▸ Assigned task
Copy all lines holding the word "that" from the entries.

▸ The records

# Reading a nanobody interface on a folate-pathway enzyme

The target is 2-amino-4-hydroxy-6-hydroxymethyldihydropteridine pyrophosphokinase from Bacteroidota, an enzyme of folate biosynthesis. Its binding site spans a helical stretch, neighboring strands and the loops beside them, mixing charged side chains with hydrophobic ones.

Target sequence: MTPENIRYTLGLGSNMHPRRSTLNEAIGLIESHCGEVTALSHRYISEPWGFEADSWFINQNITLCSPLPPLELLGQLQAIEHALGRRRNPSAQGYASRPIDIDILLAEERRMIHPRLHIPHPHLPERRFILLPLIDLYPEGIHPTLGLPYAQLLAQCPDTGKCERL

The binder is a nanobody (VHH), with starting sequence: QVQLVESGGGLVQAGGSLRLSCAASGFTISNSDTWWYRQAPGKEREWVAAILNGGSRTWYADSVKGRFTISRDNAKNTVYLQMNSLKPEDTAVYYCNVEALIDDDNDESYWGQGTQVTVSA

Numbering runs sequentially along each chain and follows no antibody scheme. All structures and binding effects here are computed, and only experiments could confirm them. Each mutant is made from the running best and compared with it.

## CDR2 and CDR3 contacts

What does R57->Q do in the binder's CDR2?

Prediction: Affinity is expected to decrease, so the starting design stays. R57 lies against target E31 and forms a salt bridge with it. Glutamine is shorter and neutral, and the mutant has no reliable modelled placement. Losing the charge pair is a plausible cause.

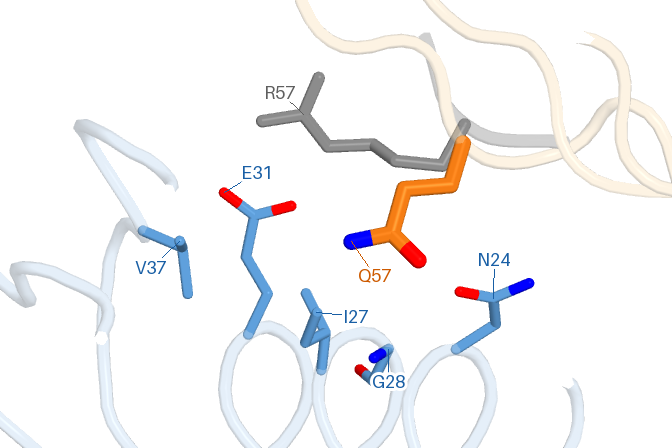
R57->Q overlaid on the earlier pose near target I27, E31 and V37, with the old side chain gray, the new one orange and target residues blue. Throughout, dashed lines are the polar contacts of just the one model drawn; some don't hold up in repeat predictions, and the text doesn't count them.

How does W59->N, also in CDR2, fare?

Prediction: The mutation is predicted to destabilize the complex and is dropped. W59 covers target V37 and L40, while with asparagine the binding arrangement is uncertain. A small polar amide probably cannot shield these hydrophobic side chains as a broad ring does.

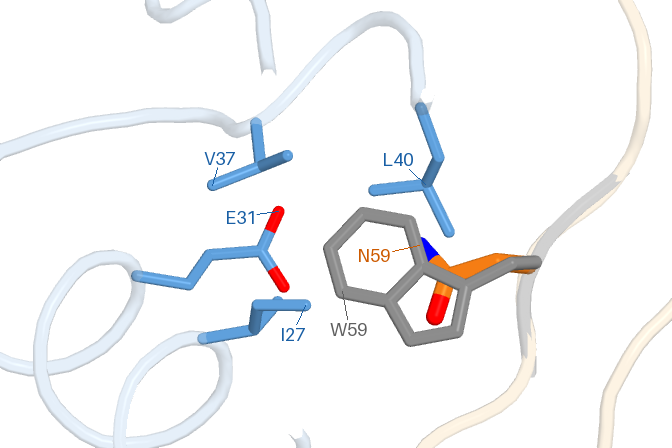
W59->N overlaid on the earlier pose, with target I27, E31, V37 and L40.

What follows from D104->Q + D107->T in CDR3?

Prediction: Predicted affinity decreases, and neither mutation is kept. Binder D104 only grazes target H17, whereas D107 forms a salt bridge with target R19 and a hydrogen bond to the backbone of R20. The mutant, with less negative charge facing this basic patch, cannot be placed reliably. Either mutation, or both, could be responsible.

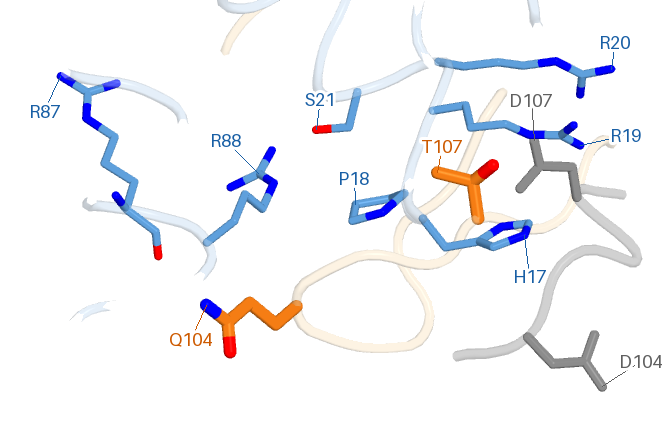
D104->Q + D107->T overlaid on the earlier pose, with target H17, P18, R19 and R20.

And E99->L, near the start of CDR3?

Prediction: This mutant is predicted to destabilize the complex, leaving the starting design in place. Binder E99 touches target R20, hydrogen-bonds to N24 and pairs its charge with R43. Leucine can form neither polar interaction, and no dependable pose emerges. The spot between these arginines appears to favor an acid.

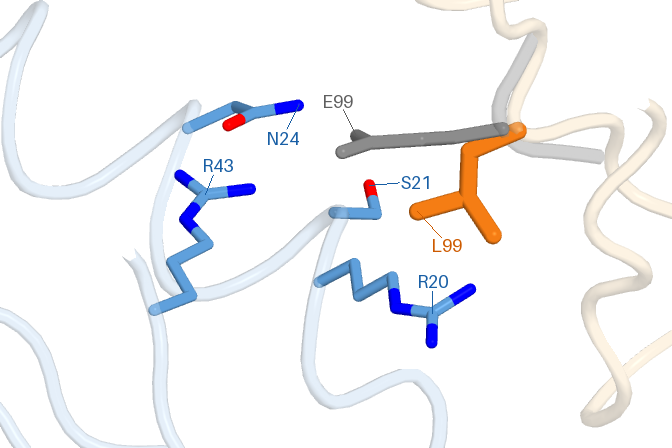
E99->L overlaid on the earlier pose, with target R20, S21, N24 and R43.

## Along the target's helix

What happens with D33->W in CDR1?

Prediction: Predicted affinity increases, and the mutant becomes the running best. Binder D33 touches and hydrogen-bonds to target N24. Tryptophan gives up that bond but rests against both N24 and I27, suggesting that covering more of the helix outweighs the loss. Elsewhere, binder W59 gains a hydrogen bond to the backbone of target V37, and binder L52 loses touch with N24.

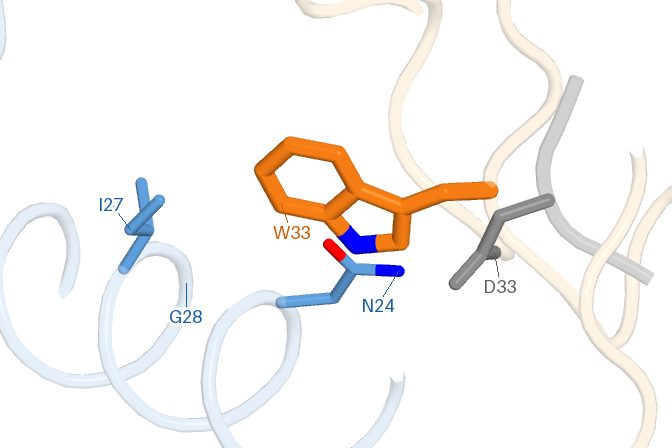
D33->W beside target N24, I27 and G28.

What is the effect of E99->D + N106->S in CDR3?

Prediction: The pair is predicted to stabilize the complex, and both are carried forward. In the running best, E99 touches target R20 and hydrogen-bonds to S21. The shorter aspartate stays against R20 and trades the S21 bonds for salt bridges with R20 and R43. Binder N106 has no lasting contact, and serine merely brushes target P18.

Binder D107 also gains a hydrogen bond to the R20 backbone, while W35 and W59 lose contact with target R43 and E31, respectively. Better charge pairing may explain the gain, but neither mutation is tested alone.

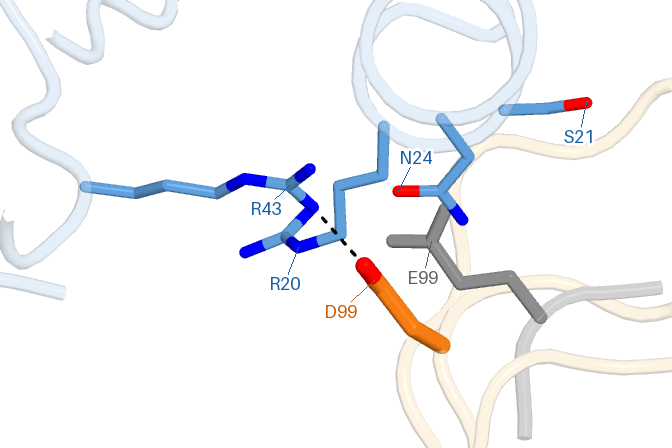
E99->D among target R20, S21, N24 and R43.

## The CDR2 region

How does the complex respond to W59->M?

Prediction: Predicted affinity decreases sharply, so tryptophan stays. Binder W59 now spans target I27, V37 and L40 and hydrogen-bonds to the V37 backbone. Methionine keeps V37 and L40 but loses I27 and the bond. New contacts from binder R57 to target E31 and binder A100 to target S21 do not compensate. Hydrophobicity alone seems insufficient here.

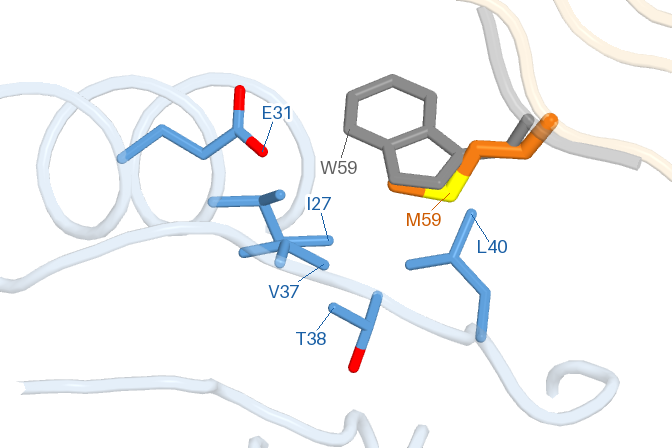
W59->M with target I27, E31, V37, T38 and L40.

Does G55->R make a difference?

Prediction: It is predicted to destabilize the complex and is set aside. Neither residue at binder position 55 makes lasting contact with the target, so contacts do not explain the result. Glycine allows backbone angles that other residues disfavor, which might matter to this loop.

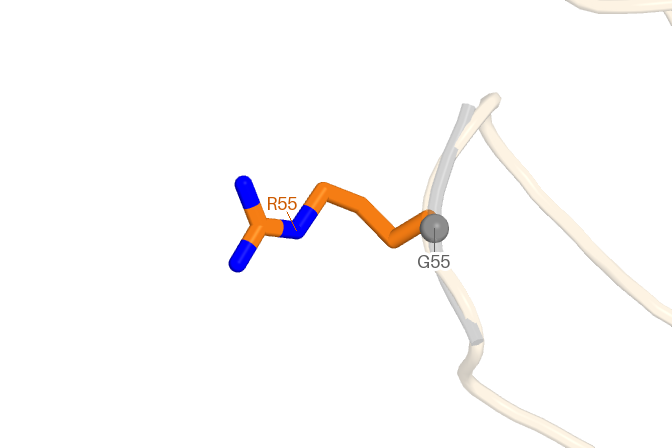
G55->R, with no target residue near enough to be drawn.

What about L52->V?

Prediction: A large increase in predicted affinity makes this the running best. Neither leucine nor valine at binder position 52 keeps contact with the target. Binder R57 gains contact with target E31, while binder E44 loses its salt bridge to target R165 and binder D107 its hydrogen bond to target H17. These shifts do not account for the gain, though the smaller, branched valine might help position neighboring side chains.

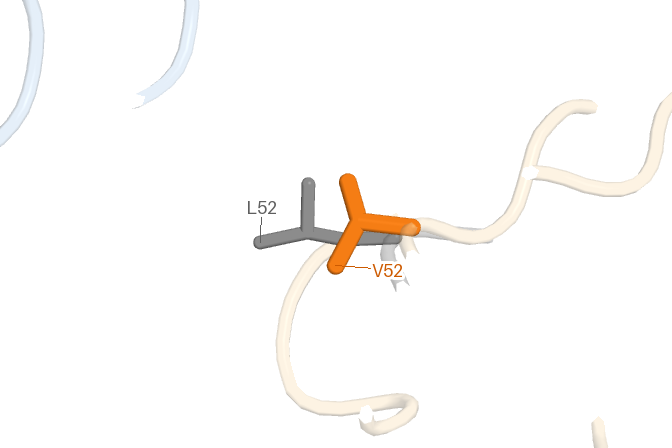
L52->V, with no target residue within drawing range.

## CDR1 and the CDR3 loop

▸ Written answer
Prediction: Predicted affinity increases, and the mutant becomes the running best. Binder D33 touches and hydrogen-bonds to target N24. Tryptophan gives up that bond but rests against both N24 and I27, suggesting that covering more of the helix outweighs the loss. Elsewhere, binder W59 gains a hydrogen bond to the backbone of target V37, and binder L52 loses touch with N24.
Prediction: It is predicted to destabilize the complex and is set aside. Neither residue at binder position 55 makes lasting contact with the target, so contacts do not explain the result. Glycine allows backbone angles that other residues disfavor, which might matter to this loop.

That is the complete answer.